» Source data:
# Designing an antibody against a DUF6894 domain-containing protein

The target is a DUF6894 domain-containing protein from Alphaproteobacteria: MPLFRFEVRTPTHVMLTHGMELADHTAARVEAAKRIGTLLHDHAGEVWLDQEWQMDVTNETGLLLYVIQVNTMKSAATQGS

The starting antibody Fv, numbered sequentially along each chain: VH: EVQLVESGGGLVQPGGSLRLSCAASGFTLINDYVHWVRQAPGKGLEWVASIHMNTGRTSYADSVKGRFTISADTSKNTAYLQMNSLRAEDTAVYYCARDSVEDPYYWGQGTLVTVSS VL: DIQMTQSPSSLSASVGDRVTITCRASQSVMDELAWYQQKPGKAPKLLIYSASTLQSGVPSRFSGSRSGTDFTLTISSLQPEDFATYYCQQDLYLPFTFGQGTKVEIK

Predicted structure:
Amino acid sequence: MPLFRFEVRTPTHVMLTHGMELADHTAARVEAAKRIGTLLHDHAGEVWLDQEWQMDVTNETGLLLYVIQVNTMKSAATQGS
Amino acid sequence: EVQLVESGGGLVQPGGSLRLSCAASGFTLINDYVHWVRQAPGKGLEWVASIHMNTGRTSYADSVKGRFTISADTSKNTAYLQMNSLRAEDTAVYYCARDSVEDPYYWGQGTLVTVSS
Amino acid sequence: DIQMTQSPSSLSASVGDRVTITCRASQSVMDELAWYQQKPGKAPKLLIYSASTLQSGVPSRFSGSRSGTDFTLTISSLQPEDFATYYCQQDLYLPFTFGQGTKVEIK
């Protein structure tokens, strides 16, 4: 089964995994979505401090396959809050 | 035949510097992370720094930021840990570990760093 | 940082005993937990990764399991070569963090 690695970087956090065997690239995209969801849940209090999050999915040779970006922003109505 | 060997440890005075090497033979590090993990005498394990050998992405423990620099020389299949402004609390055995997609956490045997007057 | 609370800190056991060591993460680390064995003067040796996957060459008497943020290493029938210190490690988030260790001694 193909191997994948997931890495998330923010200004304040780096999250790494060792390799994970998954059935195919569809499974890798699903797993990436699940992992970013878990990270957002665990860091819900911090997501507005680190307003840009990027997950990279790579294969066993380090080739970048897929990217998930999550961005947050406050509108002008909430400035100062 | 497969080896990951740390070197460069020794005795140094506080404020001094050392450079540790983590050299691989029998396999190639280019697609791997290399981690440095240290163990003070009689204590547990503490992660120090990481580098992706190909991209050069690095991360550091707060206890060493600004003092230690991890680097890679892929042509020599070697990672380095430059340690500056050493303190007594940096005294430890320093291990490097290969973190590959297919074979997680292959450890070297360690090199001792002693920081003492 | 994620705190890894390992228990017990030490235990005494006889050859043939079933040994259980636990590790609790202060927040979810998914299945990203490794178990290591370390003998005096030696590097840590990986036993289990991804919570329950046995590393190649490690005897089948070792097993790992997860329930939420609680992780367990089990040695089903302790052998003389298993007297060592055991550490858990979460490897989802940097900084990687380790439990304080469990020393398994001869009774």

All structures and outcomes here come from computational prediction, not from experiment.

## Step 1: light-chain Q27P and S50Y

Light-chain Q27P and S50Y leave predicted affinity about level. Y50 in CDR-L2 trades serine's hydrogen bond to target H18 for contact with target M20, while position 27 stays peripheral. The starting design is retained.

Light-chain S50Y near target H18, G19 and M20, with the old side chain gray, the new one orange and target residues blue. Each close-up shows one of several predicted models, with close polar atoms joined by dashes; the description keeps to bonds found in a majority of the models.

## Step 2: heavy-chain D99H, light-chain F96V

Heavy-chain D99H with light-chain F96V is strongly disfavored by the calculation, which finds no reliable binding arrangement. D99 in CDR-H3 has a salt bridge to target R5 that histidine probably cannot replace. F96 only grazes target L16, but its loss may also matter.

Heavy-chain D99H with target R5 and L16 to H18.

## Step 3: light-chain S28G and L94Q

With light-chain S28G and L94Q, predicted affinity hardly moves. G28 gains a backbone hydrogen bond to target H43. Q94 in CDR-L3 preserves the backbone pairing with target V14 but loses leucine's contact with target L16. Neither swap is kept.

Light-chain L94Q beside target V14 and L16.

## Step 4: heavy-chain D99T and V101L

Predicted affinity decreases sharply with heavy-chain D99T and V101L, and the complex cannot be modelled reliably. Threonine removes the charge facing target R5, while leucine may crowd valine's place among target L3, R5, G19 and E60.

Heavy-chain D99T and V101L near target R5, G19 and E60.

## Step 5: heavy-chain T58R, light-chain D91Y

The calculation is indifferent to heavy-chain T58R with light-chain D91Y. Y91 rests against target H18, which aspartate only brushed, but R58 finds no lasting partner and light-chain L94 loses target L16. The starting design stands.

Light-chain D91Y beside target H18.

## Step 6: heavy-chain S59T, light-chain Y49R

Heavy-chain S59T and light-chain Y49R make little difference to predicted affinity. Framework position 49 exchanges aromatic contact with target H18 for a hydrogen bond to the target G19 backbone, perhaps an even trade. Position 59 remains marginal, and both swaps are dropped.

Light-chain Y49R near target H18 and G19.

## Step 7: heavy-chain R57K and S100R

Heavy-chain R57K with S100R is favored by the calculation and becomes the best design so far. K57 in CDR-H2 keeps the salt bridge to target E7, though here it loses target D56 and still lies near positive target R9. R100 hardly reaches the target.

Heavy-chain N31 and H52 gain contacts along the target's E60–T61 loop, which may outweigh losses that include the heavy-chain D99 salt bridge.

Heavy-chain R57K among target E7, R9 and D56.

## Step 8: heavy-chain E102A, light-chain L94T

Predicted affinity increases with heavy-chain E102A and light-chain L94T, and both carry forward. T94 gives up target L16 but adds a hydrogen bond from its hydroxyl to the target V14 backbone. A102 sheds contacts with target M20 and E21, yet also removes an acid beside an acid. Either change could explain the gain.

» Work order: Pull each line containing "DIQMTQSPSSLSASVGDRVTITCRASQSVMDELAWYQQKPGKAPKLLIYSASTLQSGVPSRFSGSRSGTDFTLTISSLQPEDFATYYCQQDLYLPFTFGQGTKVEIK" from the records.

» Task solution:
The starting antibody Fv, numbered sequentially along each chain: VH: EVQLVESGGGLVQPGGSLRLSCAASGFTLINDYVHWVRQAPGKGLEWVASIHMNTGRTSYADSVKGRFTISADTSKNTAYLQMNSLRAEDTAVYYCARDSVEDPYYWGQGTLVTVSS VL: DIQMTQSPSSLSASVGDRVTITCRASQSVMDELAWYQQKPGKAPKLLIYSASTLQSGVPSRFSGSRSGTDFTLTISSLQPEDFATYYCQQDLYLPFTFGQGTKVEIK
Amino acid sequence: DIQMTQSPSSLSASVGDRVTITCRASQSVMDELAWYQQKPGKAPKLLIYSASTLQSGVPSRFSGSRSGTDFTLTISSLQPEDFATYYCQQDLYLPFTFGQGTKVEIK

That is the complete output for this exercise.